## Required work
From the listing that follows, output everything exactly except the pictures.

Top of Exercise inputs

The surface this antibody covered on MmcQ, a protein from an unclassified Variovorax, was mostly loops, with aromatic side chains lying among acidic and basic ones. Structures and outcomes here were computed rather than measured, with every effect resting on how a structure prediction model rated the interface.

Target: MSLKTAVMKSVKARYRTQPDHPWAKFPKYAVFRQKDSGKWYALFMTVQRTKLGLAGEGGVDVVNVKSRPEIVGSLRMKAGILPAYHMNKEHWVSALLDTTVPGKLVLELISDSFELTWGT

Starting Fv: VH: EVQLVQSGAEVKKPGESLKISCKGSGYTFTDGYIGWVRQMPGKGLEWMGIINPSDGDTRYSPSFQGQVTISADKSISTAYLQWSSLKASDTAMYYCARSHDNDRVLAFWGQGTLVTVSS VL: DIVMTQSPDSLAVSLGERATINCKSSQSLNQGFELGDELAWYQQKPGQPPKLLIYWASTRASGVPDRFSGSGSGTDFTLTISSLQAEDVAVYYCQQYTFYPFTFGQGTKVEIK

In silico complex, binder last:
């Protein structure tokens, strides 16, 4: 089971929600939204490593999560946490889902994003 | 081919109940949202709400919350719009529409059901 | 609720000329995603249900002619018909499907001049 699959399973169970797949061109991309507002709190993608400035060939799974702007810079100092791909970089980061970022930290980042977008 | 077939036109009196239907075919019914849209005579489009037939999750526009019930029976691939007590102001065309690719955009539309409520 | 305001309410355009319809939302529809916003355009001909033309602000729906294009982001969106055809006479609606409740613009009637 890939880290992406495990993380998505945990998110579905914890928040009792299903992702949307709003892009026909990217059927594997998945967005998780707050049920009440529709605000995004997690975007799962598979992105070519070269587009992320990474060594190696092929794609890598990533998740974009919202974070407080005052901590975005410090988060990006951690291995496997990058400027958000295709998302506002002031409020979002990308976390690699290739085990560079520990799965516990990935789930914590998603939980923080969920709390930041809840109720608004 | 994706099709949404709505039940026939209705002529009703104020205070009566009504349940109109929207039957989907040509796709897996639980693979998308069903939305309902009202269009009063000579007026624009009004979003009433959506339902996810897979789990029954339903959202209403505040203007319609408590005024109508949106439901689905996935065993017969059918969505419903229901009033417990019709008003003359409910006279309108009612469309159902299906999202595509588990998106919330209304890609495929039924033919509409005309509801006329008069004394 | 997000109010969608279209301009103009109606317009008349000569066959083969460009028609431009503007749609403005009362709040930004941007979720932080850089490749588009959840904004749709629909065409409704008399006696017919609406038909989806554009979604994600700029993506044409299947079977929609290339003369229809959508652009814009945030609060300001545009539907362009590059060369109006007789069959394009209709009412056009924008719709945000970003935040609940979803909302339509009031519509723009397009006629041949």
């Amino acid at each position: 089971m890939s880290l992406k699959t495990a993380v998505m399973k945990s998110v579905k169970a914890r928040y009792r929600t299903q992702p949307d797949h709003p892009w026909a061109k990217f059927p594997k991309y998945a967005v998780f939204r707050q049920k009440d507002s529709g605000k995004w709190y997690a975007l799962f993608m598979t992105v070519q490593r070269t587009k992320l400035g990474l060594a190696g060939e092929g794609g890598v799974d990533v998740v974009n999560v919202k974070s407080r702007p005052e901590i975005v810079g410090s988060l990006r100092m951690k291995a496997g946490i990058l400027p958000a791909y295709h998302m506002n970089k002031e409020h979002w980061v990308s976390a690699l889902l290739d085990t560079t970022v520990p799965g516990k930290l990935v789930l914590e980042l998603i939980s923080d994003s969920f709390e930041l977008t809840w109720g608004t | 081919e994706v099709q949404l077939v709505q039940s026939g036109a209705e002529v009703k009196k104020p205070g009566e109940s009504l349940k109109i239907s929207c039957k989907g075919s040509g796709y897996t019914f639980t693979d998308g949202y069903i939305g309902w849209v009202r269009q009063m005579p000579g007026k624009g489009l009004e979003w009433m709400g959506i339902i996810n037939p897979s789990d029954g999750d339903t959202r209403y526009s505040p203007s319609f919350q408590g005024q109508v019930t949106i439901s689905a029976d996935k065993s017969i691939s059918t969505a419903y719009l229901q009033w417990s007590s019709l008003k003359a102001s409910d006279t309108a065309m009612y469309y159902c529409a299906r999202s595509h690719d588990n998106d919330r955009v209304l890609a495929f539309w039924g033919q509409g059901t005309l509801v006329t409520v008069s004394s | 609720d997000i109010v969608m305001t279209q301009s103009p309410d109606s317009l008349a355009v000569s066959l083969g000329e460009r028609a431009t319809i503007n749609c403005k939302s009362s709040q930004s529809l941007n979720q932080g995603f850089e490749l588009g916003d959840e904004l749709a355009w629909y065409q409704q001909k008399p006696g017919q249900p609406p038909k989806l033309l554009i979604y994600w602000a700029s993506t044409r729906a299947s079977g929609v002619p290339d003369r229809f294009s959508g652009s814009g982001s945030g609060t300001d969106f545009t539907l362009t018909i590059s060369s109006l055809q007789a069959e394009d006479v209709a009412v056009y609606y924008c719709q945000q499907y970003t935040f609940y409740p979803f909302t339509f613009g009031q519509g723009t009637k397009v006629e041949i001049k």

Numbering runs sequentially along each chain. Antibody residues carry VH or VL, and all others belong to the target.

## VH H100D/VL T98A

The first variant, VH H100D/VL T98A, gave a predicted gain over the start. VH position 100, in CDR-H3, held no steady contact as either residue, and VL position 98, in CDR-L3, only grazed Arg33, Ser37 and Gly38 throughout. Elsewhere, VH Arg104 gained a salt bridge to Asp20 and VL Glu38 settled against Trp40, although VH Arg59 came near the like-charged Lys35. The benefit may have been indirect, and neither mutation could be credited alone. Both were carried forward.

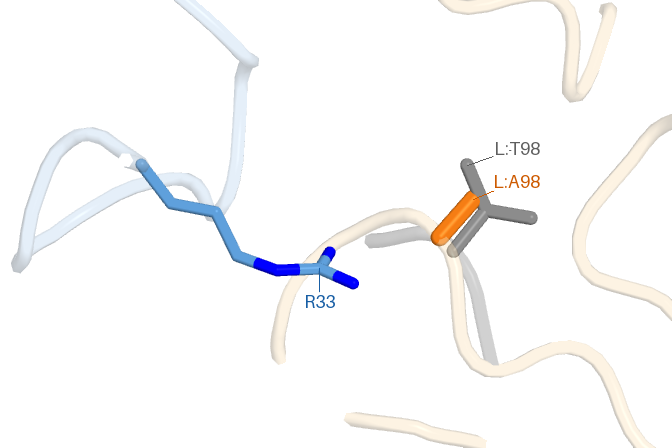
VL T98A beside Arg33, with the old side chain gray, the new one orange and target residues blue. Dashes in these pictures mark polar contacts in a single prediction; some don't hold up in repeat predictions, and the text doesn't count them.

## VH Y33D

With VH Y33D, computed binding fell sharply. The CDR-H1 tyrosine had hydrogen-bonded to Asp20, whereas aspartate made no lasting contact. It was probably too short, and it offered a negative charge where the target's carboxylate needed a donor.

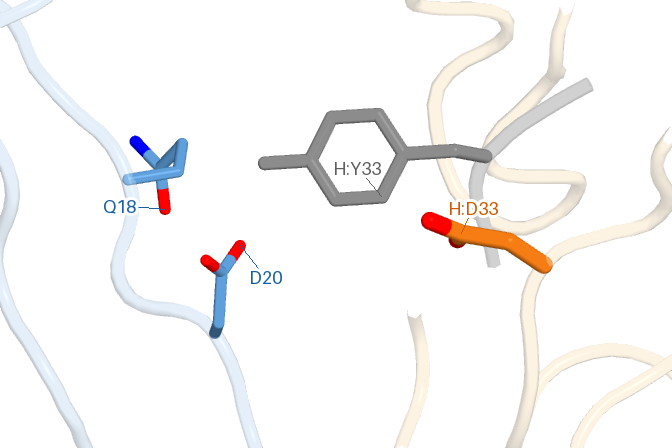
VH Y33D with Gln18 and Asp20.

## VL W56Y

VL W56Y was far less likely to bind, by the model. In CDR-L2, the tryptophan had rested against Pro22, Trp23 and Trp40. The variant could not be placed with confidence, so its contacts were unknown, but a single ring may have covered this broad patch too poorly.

Bottom of Exercise inputs

## Completed exercise
The surface this antibody covered on MmcQ, a protein from an unclassified Variovorax, was mostly loops, with aromatic side chains lying among acidic and basic ones. Structures and outcomes here were computed rather than measured, with every effect resting on how a structure prediction model rated the interface.

Target: MSLKTAVMKSVKARYRTQPDHPWAKFPKYAVFRQKDSGKWYALFMTVQRTKLGLAGEGGVDVVNVKSRPEIVGSLRMKAGILPAYHMNKEHWVSALLDTTVPGKLVLELISDSFELTWGT

Starting Fv: VH: EVQLVQSGAEVKKPGESLKISCKGSGYTFTDGYIGWVRQMPGKGLEWMGIINPSDGDTRYSPSFQGQVTISADKSISTAYLQWSSLKASDTAMYYCARSHDNDRVLAFWGQGTLVTVSS VL: DIVMTQSPDSLAVSLGERATINCKSSQSLNQGFELGDELAWYQQKPGQPPKLLIYWASTRASGVPDRFSGSGSGTDFTLTISSLQAEDVAVYYCQQYTFYPFTFGQGTKVEIK

In silico complex, binder last:
């Protein structure tokens, strides 16, 4: 089971929600939204490593999560946490889902994003 | 081919109940949202709400919350719009529409059901 | 609720000329995603249900002619018909499907001049 699959399973169970797949061109991309507002709190993608400035060939799974702007810079100092791909970089980061970022930290980042977008 | 077939036109009196239907075919019914849209005579489009037939999750526009019930029976691939007590102001065309690719955009539309409520 | 305001309410355009319809939302529809916003355009001909033309602000729906294009982001969106055809006479609606409740613009009637 890939880290992406495990993380998505945990998110579905914890928040009792299903992702949307709003892009026909990217059927594997998945967005998780707050049920009440529709605000995004997690975007799962598979992105070519070269587009992320990474060594190696092929794609890598990533998740974009919202974070407080005052901590975005410090988060990006951690291995496997990058400027958000295709998302506002002031409020979002990308976390690699290739085990560079520990799965516990990935789930914590998603939980923080969920709390930041809840109720608004 | 994706099709949404709505039940026939209705002529009703104020205070009566009504349940109109929207039957989907040509796709897996639980693979998308069903939305309902009202269009009063000579007026624009009004979003009433959506339902996810897979789990029954339903959202209403505040203007319609408590005024109508949106439901689905996935065993017969059918969505419903229901009033417990019709008003003359409910006279309108009612469309159902299906999202595509588990998106919330209304890609495929039924033919509409005309509801006329008069004394 | 997000109010969608279209301009103009109606317009008349000569066959083969460009028609431009503007749609403005009362709040930004941007979720932080850089490749588009959840904004749709629909065409409704008399006696017919609406038909989806554009979604994600700029993506044409299947079977929609290339003369229809959508652009814009945030609060300001545009539907362009590059060369109006007789069959394009209709009412056009924008719709945000970003935040609940979803909302339509009031519509723009397009006629041949």
């Amino acid at each position: 089971m890939s880290l992406k699959t495990a993380v998505m399973k945990s998110v579905k169970a914890r928040y009792r929600t299903q992702p949307d797949h709003p892009w026909a061109k990217f059927p594997k991309y998945a967005v998780f939204r707050q049920k009440d507002s529709g605000k995004w709190y997690a975007l799962f993608m598979t992105v070519q490593r070269t587009k992320l400035g990474l060594a190696g060939e092929g794609g890598v799974d990533v998740v974009n999560v919202k974070s407080r702007p005052e901590i975005v810079g410090s988060l990006r100092m951690k291995a496997g946490i990058l400027p958000a791909y295709h998302m506002n970089k002031e409020h979002w980061v990308s976390a690699l889902l290739d085990t560079t970022v520990p799965g516990k930290l990935v789930l914590e980042l998603i939980s923080d994003s969920f709390e930041l977008t809840w109720g608004t | 081919e994706v099709q949404l077939v709505q039940s026939g036109a209705e002529v009703k009196k104020p205070g009566e109940s009504l349940k109109i239907s929207c039957k989907g075919s040509g796709y897996t019914f639980t693979d998308g949202y069903i939305g309902w849209v009202r269009q009063m005579p000579g007026k624009g489009l009004e979003w009433m709400g959506i339902i996810n037939p897979s789990d029954g999750d339903t959202r209403y526009s505040p203007s319609f919350q408590g005024q109508v019930t949106i439901s689905a029976d996935k065993s017969i691939s059918t969505a419903y719009l229901q009033w417990s007590s019709l008003k003359a102001s409910d006279t309108a065309m009612y469309y159902c529409a299906r999202s595509h690719d588990n998106d919330r955009v209304l890609a495929f539309w039924g033919q509409g059901t005309l509801v006329t409520v008069s004394s | 609720d997000i109010v969608m305001t279209q301009s103009p309410d109606s317009l008349a355009v000569s066959l083969g000329e460009r028609a431009t319809i503007n749609c403005k939302s009362s709040q930004s529809l941007n979720q932080g995603f850089e490749l588009g916003d959840e904004l749709a355009w629909y065409q409704q001909k008399p006696g017919q249900p609406p038909k989806l033309l554009i979604y994600w602000a700029s993506t044409r729906a299947s079977g929609v002619p290339d003369r229809f294009s959508g652009s814009g982001s945030g609060t300001d969106f545009t539907l362009t018909i590059s060369s109006l055809q007789a069959e394009d006479v209709a009412v056009y609606y924008c719709q945000q499907y970003t935040f609940y409740p979803f909302t339509f613009g009031q519509g723009t009637k397009v006629e041949i001049k």

Numbering runs sequentially along each chain. Antibody residues carry VH or VL, and all others belong to the target.

## VH H100D/VL T98A

The first variant, VH H100D/VL T98A, gave a predicted gain over the start. VH position 100, in CDR-H3, held no steady contact as either residue, and VL position 98, in CDR-L3, only grazed Arg33, Ser37 and Gly38 throughout. Elsewhere, VH Arg104 gained a salt bridge to Asp20 and VL Glu38 settled against Trp40, although VH Arg59 came near the like-charged Lys35. The benefit may have been indirect, and neither mutation could be credited alone. Both were carried forward.

VL T98A beside Arg33, with the old side chain gray, the new one orange and target residues blue. Dashes in these pictures mark polar contacts in a single prediction; some don't hold up in repeat predictions, and the text doesn't count them.

## VH Y33D

With VH Y33D, computed binding fell sharply. The CDR-H1 tyrosine had hydrogen-bonded to Asp20, whereas aspartate made no lasting contact. It was probably too short, and it offered a negative charge where the target's carboxylate needed a donor.

VH Y33D with Gln18 and Asp20.

## VL W56Y

VL W56Y was far less likely to bind, by the model. In CDR-L2, the tryptophan had rested against Pro22, Trp23 and Trp40. The variant could not be placed with confidence, so its contacts were unknown, but a single ring may have covered this broad patch too poorly.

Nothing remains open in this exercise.